When you heard the name Oscar de la Renta, it just exemplified the most pristine ideals of glamour and class, and while on paper, that possibly translates as “unattainable”, along his admirable execution of elegance, something about the aura of his clothes made his brand feel inclusive. Maybe that had a little to do with my grandmother loving his perfumes.

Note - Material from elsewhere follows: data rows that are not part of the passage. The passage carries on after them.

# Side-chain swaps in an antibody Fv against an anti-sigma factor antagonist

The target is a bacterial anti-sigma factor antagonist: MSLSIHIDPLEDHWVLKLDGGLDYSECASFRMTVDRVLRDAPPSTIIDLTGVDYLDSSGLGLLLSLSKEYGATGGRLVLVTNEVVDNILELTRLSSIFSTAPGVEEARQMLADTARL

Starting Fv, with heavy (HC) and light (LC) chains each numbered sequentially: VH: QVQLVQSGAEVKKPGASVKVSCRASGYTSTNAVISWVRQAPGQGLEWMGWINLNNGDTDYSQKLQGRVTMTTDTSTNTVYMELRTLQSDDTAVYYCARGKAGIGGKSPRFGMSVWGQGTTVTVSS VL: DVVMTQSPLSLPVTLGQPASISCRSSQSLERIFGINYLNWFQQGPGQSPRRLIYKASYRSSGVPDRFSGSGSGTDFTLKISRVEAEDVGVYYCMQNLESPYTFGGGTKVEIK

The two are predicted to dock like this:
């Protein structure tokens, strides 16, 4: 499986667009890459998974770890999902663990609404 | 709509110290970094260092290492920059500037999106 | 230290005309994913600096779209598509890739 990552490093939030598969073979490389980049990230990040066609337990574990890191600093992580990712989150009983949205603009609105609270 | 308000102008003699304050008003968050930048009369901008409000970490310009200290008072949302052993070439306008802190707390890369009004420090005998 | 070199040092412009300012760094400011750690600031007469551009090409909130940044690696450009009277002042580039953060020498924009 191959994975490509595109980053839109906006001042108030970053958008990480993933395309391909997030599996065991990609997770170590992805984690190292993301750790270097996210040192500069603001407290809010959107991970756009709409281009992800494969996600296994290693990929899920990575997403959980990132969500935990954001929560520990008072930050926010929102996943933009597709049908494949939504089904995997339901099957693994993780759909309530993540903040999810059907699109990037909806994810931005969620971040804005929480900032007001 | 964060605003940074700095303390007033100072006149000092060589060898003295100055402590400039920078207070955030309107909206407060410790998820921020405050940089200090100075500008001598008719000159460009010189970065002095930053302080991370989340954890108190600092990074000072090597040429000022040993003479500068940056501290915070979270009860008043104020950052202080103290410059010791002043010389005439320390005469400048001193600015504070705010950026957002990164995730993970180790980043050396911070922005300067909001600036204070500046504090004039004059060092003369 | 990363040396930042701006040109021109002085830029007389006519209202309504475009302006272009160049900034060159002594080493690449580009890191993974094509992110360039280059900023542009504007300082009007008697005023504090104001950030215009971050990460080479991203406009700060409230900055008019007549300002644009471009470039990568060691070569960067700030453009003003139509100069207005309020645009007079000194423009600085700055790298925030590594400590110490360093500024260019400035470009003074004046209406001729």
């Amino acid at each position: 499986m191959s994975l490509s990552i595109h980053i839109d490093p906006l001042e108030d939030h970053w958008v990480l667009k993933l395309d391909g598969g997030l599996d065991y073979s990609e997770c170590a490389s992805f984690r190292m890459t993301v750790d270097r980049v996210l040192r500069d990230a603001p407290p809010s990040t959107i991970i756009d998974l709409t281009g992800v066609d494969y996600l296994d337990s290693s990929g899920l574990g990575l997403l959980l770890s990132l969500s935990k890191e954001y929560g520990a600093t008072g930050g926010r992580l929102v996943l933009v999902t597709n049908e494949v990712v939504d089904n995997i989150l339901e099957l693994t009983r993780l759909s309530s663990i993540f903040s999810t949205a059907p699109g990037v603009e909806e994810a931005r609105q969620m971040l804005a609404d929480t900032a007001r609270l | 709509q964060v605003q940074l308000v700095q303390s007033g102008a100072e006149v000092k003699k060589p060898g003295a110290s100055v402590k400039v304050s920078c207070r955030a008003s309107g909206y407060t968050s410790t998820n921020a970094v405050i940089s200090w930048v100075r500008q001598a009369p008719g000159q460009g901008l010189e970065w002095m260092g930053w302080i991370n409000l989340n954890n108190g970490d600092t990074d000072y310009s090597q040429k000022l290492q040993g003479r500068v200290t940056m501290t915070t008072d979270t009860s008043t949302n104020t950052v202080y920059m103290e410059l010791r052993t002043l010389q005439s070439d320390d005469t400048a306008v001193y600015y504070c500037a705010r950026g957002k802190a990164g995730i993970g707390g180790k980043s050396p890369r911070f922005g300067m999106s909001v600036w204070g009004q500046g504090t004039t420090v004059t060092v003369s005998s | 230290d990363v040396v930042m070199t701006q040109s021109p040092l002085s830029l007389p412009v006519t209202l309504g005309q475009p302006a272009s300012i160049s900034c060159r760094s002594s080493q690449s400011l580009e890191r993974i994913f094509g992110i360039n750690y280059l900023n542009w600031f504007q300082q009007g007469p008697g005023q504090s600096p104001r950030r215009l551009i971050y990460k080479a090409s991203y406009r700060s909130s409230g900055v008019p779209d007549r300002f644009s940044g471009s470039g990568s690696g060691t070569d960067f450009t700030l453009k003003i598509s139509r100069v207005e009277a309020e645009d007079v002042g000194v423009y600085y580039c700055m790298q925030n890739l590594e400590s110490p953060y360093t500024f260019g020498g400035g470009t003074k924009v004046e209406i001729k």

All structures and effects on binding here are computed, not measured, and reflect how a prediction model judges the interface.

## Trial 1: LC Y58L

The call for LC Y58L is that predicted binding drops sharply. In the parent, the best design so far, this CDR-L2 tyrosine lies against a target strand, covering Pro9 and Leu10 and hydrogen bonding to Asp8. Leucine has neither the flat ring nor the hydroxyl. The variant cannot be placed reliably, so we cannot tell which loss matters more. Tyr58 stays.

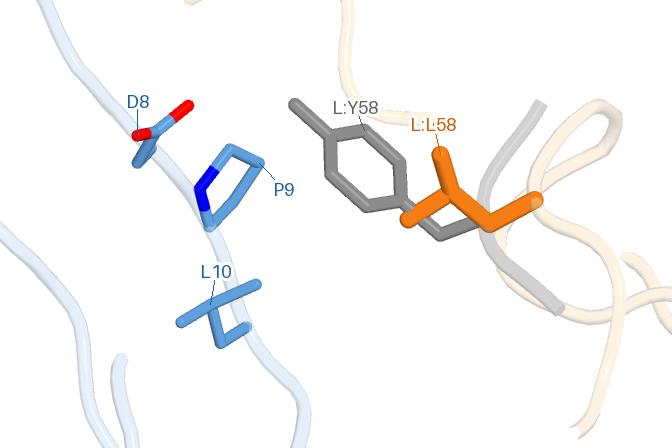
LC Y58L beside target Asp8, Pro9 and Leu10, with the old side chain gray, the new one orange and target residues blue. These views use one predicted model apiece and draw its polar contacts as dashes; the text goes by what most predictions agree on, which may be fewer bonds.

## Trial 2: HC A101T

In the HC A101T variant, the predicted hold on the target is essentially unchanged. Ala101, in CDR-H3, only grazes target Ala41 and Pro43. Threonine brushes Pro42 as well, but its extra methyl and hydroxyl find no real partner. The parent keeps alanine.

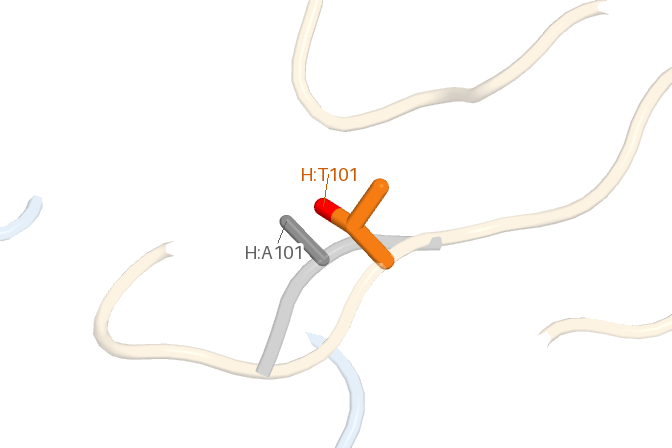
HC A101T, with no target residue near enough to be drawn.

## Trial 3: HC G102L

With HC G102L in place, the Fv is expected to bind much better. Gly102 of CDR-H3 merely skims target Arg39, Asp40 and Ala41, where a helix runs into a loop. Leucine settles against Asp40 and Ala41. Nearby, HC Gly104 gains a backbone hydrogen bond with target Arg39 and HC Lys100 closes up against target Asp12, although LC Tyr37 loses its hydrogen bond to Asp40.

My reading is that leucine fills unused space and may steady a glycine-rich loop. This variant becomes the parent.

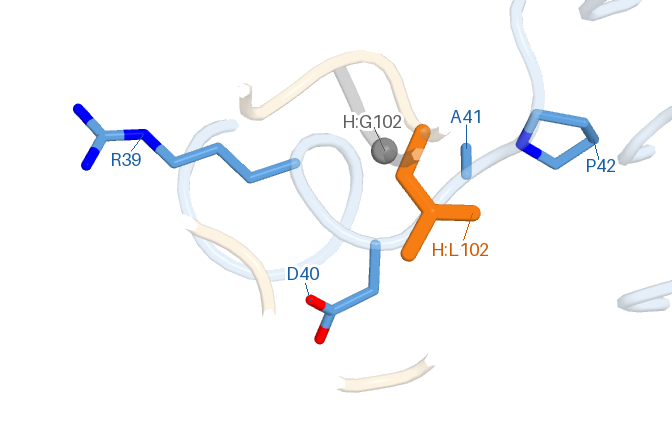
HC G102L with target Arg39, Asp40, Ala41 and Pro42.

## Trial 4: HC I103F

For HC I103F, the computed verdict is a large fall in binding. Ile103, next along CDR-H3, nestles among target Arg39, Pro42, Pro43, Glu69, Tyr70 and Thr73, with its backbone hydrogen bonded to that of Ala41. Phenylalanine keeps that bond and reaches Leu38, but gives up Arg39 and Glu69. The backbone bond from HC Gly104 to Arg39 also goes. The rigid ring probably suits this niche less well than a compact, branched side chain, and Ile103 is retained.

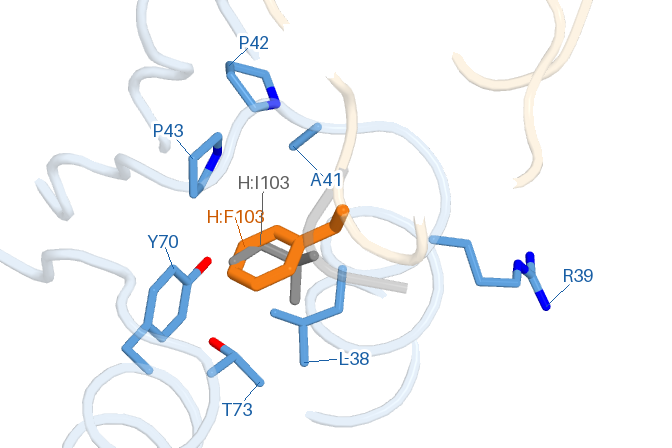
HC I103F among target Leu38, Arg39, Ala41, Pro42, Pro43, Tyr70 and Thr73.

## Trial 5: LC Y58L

As fashion and style is a most fickle business (I’m oddly correlating this to restaurants), de la Rentta and his passion for elegance stood strong even during the rise of rock ‘n roll chic brands like Balmain and the rebirths of a more gothic Givenchy and Balenciaga. When a celebrity disclosed that they were wearing Oscar, you already knew it was going to be classically beautiful. You would think ” of course”. “Can’t go wrong with that”. Elegance still mattered in a modern fashion landscape of bodycons and platforms. de la Renta was also a bit underrated for was when it came to his designs whether it was a First Lady or a movie star wearing him, he also celebrated the grandeur notion of women as individuals. He presented silhouettes that were feminine, but aded twists in his creations. It could of been the color choice for a cocktail dress or the addition of rumpled big bows on the back. He knew how to mix a little fun with tradition.

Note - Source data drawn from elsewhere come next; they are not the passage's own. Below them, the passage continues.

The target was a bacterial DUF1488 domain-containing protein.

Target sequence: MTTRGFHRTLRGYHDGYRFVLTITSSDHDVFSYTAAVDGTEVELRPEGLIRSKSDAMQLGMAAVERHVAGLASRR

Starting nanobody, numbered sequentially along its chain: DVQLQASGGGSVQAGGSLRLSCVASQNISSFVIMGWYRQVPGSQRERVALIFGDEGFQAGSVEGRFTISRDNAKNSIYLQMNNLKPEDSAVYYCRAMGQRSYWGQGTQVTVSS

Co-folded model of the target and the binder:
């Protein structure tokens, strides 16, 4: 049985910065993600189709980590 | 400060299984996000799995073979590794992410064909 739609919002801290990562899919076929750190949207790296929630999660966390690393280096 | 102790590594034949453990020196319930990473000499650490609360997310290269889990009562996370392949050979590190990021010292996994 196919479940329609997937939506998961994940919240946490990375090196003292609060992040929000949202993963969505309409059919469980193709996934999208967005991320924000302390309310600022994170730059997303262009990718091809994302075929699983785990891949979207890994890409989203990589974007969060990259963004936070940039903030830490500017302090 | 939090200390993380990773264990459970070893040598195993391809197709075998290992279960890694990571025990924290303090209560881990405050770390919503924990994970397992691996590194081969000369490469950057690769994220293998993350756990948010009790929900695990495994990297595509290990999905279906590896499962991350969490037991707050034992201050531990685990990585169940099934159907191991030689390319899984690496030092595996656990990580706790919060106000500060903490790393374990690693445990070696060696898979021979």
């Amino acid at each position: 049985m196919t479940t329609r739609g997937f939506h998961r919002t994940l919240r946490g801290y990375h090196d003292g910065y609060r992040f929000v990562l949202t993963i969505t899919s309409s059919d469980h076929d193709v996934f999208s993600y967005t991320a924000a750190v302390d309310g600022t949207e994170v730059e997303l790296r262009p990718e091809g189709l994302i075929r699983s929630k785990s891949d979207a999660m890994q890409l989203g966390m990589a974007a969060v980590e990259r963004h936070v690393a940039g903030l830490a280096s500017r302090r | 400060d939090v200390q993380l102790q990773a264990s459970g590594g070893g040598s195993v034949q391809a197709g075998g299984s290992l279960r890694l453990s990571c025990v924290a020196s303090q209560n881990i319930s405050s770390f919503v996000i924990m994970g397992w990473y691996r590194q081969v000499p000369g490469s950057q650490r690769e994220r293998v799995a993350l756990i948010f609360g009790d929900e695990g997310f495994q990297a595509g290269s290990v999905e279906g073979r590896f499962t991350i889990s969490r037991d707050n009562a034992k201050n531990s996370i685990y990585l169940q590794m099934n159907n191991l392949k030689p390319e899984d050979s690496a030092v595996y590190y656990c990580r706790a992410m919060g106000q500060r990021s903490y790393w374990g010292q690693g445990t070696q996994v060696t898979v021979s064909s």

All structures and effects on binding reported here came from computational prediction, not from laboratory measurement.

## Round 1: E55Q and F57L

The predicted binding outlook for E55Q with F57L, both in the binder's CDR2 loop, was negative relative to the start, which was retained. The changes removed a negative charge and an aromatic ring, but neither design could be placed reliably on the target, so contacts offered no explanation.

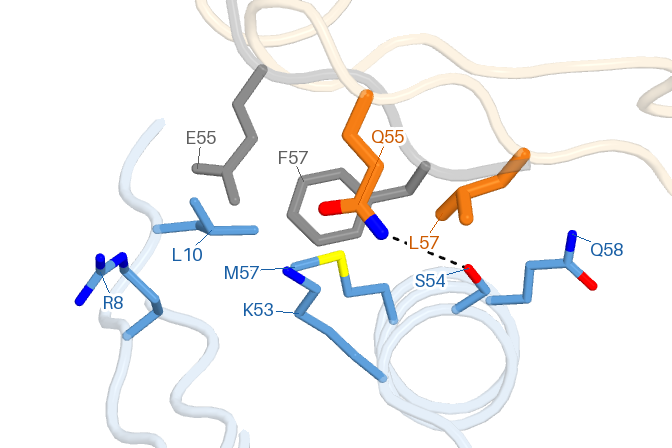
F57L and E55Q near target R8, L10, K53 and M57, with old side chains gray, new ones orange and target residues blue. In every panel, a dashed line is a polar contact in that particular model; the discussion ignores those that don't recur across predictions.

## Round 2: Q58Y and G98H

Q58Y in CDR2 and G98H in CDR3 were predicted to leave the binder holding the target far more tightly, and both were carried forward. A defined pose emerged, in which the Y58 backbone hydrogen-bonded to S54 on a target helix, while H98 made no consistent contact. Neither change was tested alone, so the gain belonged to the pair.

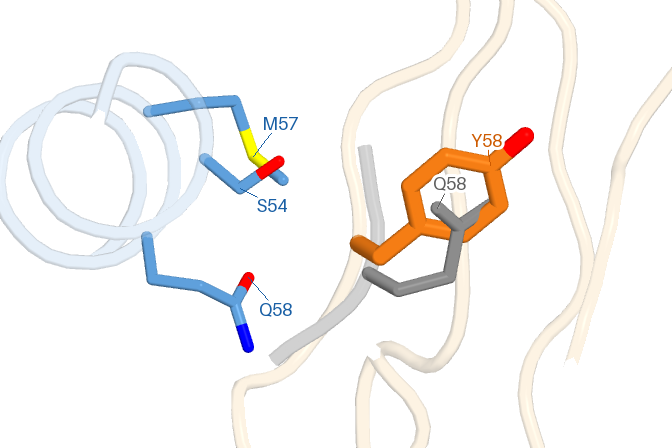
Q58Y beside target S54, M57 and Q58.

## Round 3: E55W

In hearing about his passing, I was surprised but not saddened. Why? He left us having lived a full life and made a living out of his core interest. As a fan, I admired his journey as a man from then Dominican Republic that through talent and grind became one of the most prominent faces and brands of American fashion. Now, that’s the American Dream right there. Con amor, rest in peace, senor.

When I started, the woman went to the store to buy a dress. She saw it in pink and red, and then she remembered that the husband, who is probably going to pay for the dress, loves it in pink. So she buys the pink. Today, the same woman goes to the store and remembers the husband likes pink, and she buys the red.